I’m not a fan of Chiofaro’s cloud-scraping waterfront tower. Yet I do admire his tenacity and continued belief in Boston, at a time when cities need believers. A year ago, the coronavirus pandemic drove white-collar workers from office buildings to home offices, and most have not returned. In December, The Wall Street Journal called Boston a “pandemic ghost town.” In March, Boston’s downtown office buildings were seeing about a 12 percent occupancy, the Boston Business Journal reported. Meanwhile, new mixed-use projects valued at over $1 billion are planned or currently underway for downtown Boston, according to the Downtown Boston Business Improvement District. Any sign of faith in urban life should be welcome.
The 34-block area covered by the Business Improvement District doesn’t include the waterfront. But when asked about the court ruling that affects Chiofaro’s project, BID chief executive Rosemarie Sansone said, “On face value, this doesn’t seem to be the time to stand in the way of a major project moving forward. These projects provide much-needed jobs and the signal of confidence that Boston is moving forward at this critical time. It is not just that Don is a believer; he is investing millions of dollars in our city at a time when we need it the most.”
Beyond his company’s statement on the court ruling, Chiofaro had nothing more to say. However, regarding the post-pandemic future of the city, he said, via e-mail, “This is not the first time in my career that naysayers have played taps over the future of Boston. In fact, it is the fourth or fifth time, and every time they have been wrong. They will be again.”

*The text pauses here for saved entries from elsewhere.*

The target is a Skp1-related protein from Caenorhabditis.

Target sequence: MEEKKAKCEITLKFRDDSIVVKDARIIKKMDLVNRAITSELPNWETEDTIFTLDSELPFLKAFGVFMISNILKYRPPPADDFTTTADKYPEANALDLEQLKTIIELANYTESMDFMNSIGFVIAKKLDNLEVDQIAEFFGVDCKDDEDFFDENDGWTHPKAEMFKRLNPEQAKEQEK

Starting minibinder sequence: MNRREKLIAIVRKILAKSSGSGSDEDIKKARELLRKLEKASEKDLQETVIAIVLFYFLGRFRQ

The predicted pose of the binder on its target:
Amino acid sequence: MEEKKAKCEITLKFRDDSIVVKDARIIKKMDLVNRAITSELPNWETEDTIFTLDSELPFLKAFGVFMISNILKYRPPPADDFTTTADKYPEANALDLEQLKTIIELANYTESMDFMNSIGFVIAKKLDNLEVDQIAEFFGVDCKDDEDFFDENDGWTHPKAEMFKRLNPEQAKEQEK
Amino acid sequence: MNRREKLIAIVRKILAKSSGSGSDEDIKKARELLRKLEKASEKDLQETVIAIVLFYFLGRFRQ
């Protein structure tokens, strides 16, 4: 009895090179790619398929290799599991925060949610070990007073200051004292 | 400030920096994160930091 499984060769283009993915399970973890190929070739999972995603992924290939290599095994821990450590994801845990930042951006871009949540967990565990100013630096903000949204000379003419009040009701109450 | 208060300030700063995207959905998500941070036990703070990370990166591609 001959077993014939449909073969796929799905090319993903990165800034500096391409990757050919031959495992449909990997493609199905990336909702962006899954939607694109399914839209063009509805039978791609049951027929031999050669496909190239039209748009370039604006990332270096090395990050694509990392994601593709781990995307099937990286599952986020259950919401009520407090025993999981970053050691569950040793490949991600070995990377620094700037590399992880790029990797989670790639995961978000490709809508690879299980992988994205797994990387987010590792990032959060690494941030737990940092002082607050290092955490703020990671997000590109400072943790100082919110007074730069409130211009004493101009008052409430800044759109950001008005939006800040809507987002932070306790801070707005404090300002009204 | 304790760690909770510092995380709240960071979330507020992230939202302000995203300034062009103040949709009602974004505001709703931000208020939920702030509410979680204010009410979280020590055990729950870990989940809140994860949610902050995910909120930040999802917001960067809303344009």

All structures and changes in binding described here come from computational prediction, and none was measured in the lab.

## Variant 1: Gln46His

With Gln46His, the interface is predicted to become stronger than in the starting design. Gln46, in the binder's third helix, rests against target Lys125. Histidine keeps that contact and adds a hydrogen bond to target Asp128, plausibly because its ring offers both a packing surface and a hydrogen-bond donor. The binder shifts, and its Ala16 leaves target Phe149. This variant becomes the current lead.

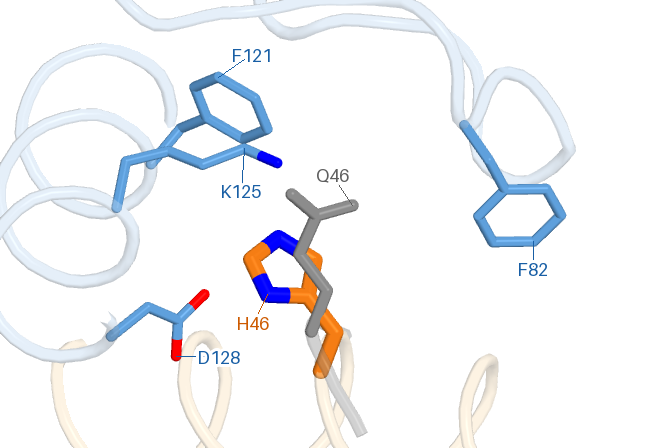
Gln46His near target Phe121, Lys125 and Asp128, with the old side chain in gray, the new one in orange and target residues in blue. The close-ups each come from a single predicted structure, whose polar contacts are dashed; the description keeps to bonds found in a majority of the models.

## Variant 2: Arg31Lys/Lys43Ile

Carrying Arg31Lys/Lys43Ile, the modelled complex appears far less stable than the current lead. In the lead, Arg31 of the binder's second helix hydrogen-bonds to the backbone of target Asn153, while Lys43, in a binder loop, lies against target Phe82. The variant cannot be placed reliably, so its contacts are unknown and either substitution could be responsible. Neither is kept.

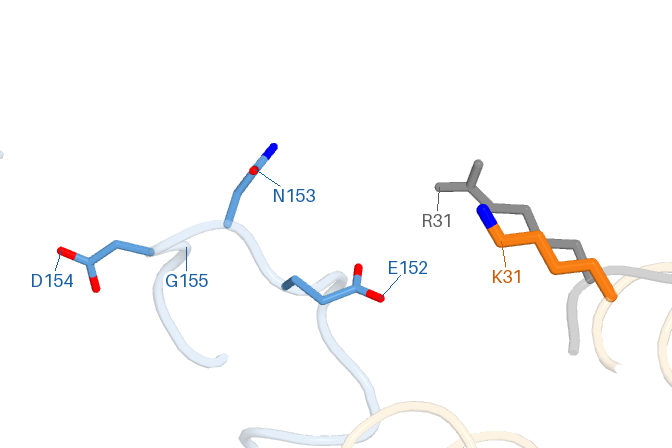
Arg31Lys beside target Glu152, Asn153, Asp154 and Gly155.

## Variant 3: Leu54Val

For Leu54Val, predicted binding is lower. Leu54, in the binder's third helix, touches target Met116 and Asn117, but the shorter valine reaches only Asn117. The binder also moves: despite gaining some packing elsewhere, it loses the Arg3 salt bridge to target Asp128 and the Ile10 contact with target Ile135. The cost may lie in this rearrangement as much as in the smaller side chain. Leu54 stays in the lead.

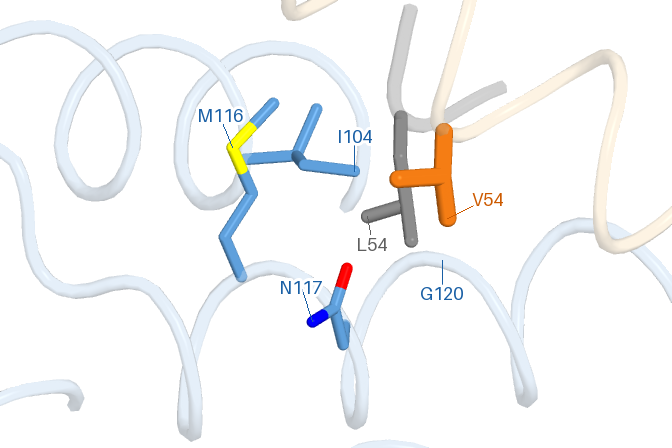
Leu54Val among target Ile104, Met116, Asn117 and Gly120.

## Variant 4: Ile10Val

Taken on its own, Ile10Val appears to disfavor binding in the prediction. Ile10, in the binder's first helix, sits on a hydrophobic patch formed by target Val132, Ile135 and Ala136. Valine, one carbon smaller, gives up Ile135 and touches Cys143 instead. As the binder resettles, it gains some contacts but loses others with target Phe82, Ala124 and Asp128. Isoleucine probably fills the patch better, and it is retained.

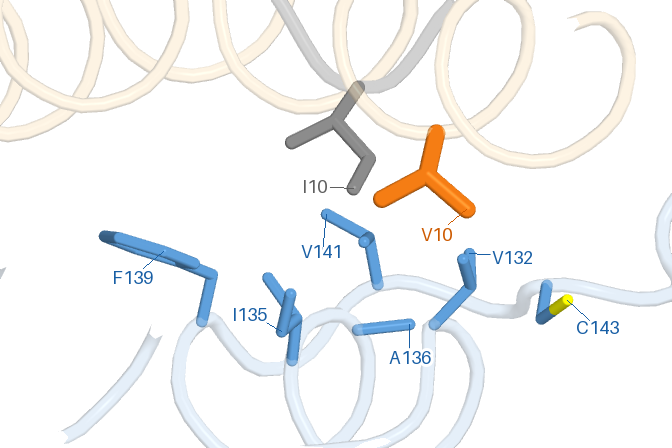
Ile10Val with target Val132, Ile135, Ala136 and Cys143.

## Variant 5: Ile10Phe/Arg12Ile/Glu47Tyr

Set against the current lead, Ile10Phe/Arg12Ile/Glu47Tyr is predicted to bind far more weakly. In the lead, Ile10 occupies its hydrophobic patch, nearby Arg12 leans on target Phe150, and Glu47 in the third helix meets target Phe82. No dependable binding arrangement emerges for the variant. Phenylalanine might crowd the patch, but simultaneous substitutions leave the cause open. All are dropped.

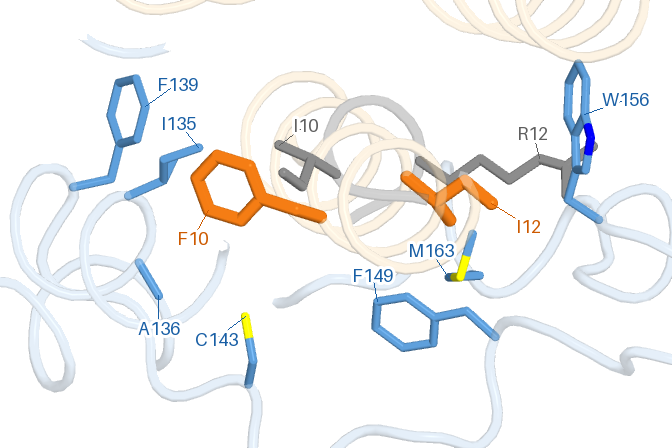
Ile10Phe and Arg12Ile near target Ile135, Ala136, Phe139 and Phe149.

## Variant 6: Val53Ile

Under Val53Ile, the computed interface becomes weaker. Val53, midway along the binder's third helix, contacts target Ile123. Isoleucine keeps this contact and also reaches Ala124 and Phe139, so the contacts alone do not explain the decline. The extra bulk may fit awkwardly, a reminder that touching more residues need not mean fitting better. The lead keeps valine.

The judge’s ruling affects more than Chiofaro. A 25-story hotel on the site of James Hook & Co. Lobster is covered by the same downtown harbor plan. It doesn’t seem fair for developers to negotiate with the city for years and then find out all that time, energy, and money mean nothing because one state entity wrongly deferred decision-making to another. It’s an especially bad message to send at a time when Boston is trying to regain its mojo after a year of COVID-19 lockdowns.
With Walsh gone to Washington as President Biden’s labor secretary, Chiofaro will now be dealing with his third mayor on this project. That says something about the city’s long, winding, and arbitrary approval process, and it also says something about Chiofaro’s conviction. Right now, Boston needs as much of that as it can get.